Looking Ahead: Synaptic Repair And Beyond
Spinogenix's near-term roadmap centers on moving SPG-601 into chronic dosing studies in Fragile X, starting with the well-defined male subpopulation and then expanding to females and mosaic males. For SPG-302, long-term treatment data in ALS is expected soon, with decisions about prioritization across ALS, Alzheimer's, and schizophrenia to follow based on results.
Craig also pointed to the potential for rational combination therapy. In Fragile X, for example, Shionogi is currently running phase 3 studies of a phosphodiesterase type 4 inhibitor focused on cognitive enhancement.
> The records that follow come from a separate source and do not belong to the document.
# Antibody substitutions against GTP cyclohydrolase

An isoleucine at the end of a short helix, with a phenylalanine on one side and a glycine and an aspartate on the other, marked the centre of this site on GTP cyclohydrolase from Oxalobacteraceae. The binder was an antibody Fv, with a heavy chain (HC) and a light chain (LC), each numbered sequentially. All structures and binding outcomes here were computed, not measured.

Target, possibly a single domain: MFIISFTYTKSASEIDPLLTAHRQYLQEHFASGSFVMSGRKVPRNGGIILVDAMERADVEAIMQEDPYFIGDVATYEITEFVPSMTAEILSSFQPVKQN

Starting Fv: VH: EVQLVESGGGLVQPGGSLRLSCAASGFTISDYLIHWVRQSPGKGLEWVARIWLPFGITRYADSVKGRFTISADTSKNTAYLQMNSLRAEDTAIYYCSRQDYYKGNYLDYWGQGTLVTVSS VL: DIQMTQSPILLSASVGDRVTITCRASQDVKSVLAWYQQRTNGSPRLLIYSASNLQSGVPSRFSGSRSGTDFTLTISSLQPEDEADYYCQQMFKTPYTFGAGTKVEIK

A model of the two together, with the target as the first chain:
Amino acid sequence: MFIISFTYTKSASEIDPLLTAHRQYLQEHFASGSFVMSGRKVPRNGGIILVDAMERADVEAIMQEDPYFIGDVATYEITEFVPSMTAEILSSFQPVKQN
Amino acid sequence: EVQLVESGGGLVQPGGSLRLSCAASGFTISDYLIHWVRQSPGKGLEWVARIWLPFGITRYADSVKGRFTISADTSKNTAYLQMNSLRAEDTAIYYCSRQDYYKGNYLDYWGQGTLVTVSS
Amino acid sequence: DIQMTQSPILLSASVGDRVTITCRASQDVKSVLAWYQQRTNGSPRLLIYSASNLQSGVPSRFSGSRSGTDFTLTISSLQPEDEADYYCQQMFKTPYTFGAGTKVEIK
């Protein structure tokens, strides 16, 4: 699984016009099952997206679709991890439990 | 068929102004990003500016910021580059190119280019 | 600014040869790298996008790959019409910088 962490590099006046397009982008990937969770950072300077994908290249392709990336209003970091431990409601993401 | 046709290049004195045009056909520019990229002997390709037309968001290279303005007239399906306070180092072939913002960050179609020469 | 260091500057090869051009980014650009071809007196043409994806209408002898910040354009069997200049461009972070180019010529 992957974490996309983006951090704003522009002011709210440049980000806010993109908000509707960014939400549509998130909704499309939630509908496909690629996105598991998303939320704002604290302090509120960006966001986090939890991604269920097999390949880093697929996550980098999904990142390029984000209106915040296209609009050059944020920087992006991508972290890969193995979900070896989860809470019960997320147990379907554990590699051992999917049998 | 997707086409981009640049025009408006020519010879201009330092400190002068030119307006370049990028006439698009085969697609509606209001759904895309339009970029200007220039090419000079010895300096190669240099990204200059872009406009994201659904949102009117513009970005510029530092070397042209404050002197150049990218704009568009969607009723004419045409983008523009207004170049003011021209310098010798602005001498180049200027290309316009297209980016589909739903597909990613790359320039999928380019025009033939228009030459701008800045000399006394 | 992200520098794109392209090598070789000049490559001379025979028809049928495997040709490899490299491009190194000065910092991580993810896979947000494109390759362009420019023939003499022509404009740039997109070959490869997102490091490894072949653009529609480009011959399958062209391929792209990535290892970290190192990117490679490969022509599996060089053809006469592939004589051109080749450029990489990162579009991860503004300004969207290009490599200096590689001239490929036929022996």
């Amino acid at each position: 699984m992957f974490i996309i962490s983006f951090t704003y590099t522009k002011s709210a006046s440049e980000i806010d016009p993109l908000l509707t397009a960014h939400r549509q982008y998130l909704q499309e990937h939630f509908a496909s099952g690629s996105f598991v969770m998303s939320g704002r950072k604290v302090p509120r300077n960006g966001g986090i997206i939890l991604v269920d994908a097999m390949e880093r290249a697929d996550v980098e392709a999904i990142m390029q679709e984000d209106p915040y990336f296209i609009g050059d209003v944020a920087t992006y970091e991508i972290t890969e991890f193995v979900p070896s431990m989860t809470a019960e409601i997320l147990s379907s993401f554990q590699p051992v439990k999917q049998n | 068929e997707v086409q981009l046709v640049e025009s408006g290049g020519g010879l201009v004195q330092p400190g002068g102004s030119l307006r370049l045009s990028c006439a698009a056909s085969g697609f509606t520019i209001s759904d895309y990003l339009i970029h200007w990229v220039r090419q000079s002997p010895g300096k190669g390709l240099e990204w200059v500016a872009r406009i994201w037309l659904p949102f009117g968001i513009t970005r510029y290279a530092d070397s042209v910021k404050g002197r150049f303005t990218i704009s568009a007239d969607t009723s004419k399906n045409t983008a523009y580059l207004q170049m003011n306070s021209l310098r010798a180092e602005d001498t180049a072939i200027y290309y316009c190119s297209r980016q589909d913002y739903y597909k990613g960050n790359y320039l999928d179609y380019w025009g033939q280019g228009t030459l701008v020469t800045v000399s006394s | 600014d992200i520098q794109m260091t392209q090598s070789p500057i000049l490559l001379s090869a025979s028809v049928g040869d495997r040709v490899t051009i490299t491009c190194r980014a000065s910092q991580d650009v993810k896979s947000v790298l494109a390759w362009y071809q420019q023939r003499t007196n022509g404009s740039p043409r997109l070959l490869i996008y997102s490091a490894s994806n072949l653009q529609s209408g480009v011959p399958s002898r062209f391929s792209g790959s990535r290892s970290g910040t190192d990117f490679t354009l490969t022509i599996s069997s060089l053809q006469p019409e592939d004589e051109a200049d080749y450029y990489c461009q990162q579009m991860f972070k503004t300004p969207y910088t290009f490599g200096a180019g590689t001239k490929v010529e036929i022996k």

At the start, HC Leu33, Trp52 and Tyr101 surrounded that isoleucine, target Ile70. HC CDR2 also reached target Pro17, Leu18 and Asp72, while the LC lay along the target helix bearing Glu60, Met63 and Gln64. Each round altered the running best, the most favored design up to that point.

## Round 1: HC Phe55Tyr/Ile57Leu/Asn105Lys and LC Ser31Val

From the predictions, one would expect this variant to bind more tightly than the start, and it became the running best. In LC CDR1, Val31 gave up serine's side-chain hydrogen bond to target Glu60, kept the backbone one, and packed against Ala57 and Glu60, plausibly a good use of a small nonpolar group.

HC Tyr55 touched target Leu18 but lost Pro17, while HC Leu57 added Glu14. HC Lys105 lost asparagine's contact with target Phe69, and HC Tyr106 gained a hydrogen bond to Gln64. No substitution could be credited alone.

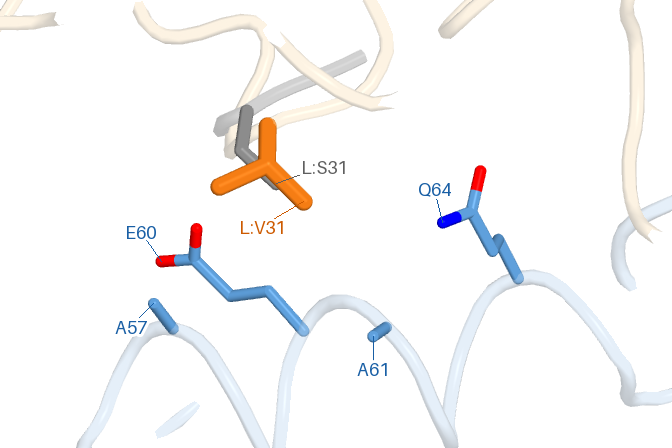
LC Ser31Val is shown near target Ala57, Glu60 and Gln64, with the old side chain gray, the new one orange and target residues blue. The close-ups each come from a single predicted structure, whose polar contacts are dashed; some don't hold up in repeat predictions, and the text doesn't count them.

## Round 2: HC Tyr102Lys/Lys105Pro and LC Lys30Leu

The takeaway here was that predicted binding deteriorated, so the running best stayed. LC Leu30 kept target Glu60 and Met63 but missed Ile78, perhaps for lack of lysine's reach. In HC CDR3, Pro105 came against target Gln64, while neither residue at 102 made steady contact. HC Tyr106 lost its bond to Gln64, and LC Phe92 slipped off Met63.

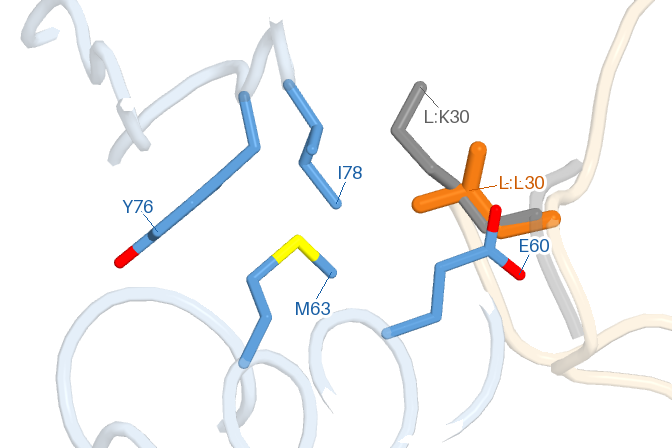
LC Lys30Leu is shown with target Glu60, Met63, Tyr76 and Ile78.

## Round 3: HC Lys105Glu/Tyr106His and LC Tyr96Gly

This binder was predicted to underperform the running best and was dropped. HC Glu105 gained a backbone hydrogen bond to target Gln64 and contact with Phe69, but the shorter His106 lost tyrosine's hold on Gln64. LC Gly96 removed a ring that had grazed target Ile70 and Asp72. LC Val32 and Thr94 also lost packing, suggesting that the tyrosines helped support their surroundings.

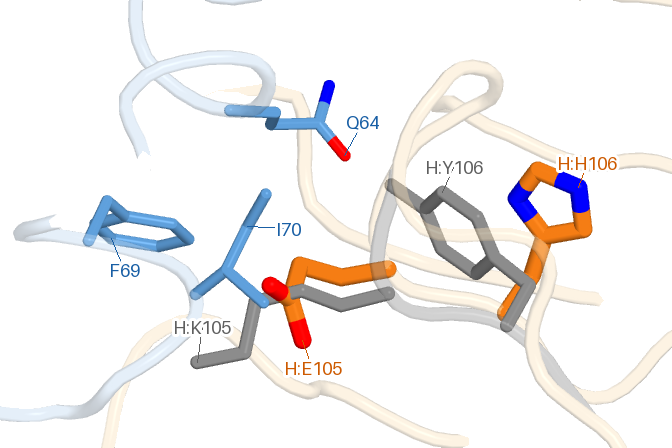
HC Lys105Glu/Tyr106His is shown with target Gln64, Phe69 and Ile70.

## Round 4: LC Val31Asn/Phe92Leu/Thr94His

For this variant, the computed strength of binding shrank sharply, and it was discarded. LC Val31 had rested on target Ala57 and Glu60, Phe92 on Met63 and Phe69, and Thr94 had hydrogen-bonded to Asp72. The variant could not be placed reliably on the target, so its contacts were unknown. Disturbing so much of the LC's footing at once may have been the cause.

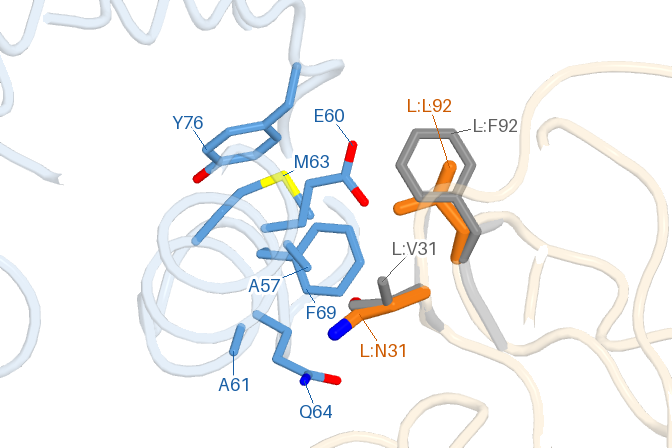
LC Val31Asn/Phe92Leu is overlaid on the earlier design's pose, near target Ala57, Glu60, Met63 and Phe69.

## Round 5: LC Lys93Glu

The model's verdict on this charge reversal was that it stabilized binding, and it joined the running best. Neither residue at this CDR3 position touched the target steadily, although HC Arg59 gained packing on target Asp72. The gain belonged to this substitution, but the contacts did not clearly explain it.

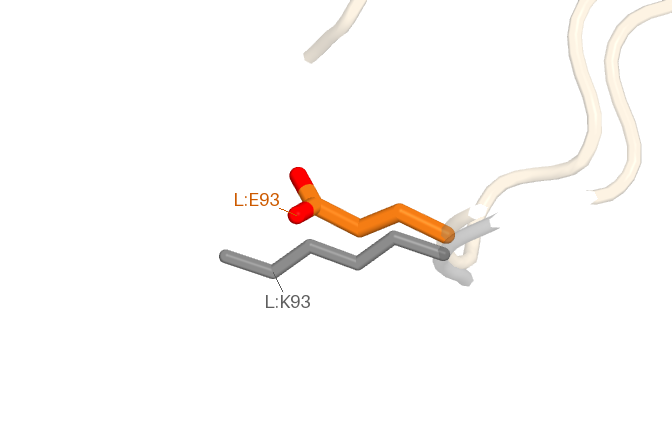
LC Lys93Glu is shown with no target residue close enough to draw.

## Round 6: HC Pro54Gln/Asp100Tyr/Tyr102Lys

That molecule has a different EEG profile from SPG-601 — it doesn't show the same bold normalization of high-frequency activity. Craig sees potential synergy: two compounds with different brain response profiles that could be complementary. EEG could serve as the tool for evaluating those combinations with more sophistication than simply pairing two safe drugs and hoping for the best.
Beyond synaptic restoration, Craig expressed excitement about gene and cellular therapy — AAV-mediated CRISPR gene editing, cell-penetrating protein work, and the promise that spinal muscular atrophy's treatment with AAV-based gene therapy has opened for other rare genetic conditions. But he sees small molecules and gene therapies as complementary, not competitive. Gene therapy may eventually reach neonates, but there are far more adults living with Fragile X than children — and they need effective strategies to improve their quality of life now.
As Craig put it: he has a rolodex in his head of every patient he's ever seen. That's what drives the work. You understand the challenging outcomes, and you pound the door down every day.